入画冷静的从盾牌缝中看出去,只见中箭的人纷纷倒在地上,其他卧在地上的人又从地上跃起来,接着跑过去。然而那些箭只是冲士兵去的,亭子周围一支箭都没见落下。她皱了皱眉头,没想到她们那么快就动手了,实在是低估了她们猴急的心态。
倒下几百人,追上去几百人,剩下的一千来人始终护在入画身旁。大概是因为士兵追上去了,所以箭雨没再射来。
“保护小姐准备撤离!”胡都尉喊道,同时带着入画走下亭子。马车因为离他们比较近,又被保护的很好,因此还是完好无缺。
但是此时忽然从林中窜出了好多道黑影,动作迅猛,直扑过来。
“哼,就怕你们不出现。
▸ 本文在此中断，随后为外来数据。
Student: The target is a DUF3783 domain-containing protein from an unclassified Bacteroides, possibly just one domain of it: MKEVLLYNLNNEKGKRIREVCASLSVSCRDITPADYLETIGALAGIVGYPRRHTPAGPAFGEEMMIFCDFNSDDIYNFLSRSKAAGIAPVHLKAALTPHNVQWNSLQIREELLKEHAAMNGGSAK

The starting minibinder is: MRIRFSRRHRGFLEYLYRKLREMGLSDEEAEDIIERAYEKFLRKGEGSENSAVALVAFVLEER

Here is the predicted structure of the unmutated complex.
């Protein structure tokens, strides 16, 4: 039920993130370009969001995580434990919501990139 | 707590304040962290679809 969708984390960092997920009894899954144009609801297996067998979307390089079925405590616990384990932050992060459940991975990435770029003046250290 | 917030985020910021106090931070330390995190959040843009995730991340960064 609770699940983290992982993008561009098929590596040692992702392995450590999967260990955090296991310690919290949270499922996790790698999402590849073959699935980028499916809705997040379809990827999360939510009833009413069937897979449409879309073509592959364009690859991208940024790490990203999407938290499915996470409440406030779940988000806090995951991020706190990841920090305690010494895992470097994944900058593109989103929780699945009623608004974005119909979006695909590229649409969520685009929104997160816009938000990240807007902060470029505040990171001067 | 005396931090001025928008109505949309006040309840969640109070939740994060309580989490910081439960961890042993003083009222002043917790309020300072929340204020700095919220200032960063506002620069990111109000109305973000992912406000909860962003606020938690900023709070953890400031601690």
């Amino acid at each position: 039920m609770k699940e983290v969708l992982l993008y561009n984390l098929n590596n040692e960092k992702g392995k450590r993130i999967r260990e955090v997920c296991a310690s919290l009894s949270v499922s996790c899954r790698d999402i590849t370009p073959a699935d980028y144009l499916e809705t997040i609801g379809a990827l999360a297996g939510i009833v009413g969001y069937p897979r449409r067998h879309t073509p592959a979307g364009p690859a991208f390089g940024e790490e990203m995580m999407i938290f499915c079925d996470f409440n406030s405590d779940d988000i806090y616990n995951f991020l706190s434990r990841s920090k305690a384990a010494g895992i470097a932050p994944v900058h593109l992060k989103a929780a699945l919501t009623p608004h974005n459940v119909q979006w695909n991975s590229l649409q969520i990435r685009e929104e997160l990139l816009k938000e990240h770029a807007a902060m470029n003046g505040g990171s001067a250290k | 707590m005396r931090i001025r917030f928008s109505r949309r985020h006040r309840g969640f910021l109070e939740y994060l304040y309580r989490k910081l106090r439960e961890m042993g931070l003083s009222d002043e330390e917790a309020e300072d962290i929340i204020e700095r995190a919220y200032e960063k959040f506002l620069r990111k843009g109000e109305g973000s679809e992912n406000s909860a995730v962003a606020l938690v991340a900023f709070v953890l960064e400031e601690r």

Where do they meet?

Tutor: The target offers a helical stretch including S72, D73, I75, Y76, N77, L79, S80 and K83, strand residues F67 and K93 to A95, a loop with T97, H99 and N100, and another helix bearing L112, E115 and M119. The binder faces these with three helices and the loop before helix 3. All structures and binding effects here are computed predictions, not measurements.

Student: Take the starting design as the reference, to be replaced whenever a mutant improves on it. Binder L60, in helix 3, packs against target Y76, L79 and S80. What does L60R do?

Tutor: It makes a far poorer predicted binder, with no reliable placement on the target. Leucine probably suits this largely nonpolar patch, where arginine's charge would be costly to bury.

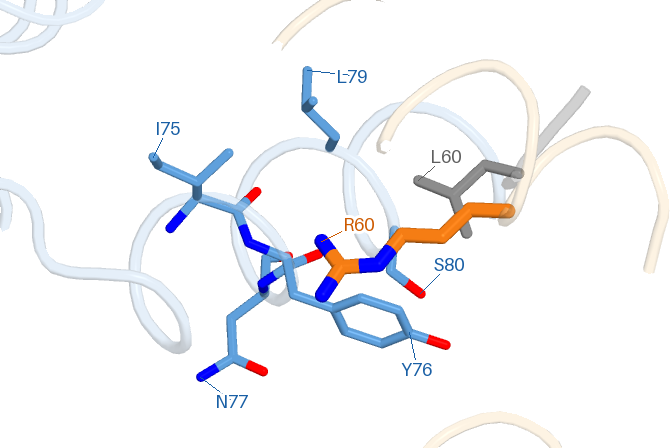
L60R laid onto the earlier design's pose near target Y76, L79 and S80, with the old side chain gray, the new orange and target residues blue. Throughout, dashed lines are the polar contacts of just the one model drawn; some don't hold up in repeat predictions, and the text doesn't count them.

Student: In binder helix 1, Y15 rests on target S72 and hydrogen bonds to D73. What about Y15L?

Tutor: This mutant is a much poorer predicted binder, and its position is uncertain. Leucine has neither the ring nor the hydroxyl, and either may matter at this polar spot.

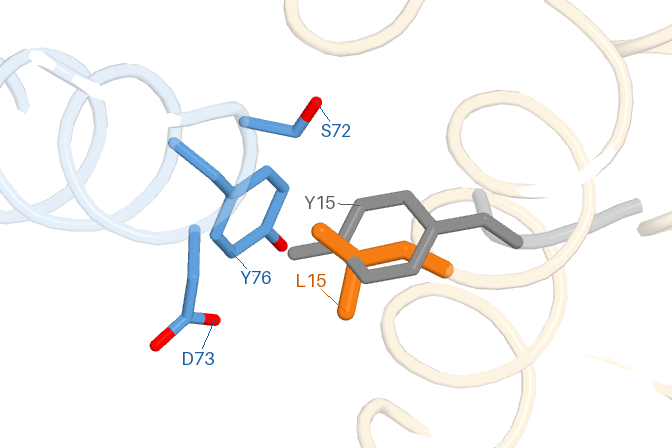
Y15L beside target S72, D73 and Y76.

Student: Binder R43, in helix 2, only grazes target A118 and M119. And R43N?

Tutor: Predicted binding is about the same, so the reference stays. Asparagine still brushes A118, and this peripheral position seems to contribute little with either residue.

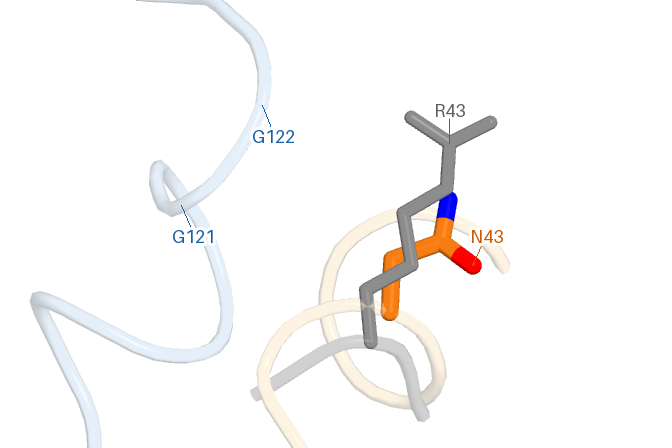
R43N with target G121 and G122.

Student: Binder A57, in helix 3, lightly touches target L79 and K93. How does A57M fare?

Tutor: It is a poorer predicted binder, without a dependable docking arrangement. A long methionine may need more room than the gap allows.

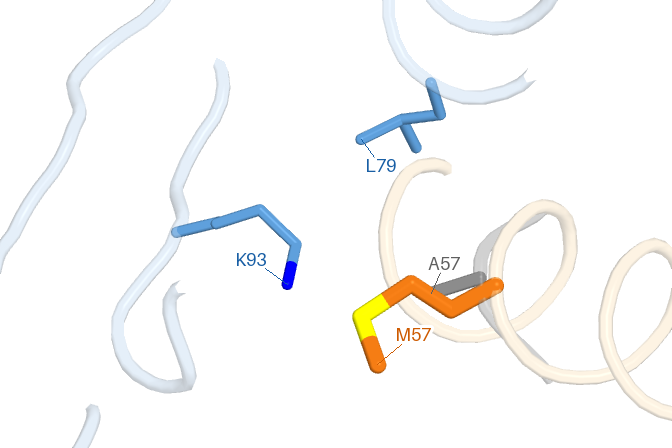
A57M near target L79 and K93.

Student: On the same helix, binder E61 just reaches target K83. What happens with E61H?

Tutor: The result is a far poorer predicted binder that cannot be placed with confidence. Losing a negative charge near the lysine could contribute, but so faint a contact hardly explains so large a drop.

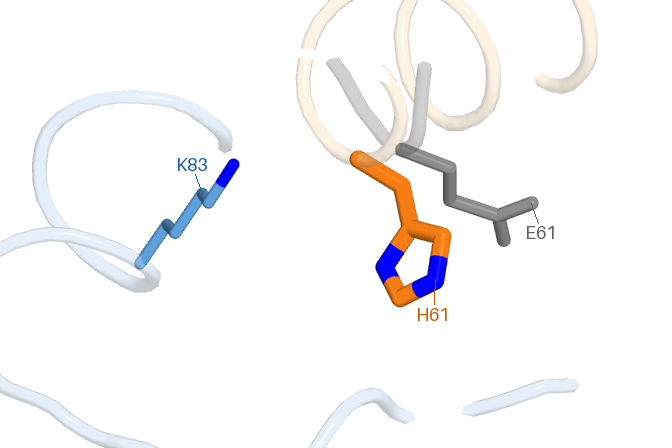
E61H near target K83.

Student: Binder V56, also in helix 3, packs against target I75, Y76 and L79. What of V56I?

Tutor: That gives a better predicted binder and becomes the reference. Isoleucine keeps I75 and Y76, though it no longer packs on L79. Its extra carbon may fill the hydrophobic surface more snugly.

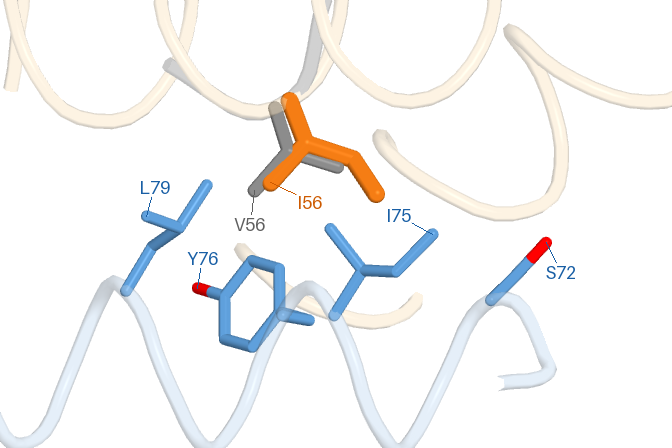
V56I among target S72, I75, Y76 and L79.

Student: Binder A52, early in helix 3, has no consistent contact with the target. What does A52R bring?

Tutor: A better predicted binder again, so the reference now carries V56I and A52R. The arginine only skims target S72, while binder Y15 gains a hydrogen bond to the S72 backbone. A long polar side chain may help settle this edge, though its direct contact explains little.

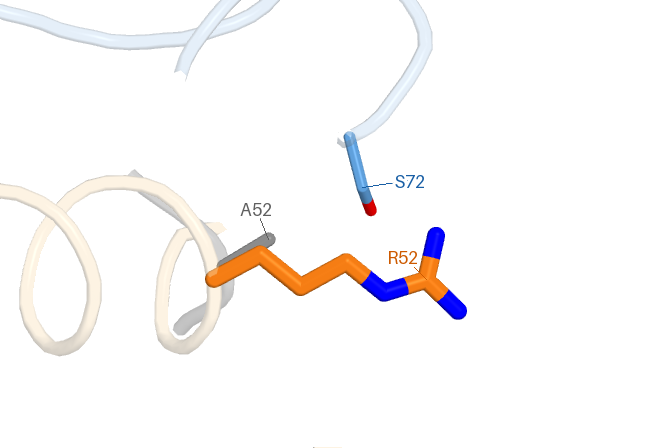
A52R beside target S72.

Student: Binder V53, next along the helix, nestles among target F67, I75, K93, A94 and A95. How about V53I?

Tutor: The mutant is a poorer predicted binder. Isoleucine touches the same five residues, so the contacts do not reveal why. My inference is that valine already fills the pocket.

”胡都尉咬着牙说了一句,抓住剑柄的手突出青筋,但是因为要守在入画身边不能冲出去迎敌。
那些来人个个身手不凡,入画瞅着很眼熟,几乎敢肯定是上次追赶她与梅非雪的那帮人。
那帮士兵们的武艺并没有刺客高强,但是他们胜在纪律严明,也比较有作战经验,杀过一轮后虽然伤亡多也没有乱了队形,仍然是攻守分明。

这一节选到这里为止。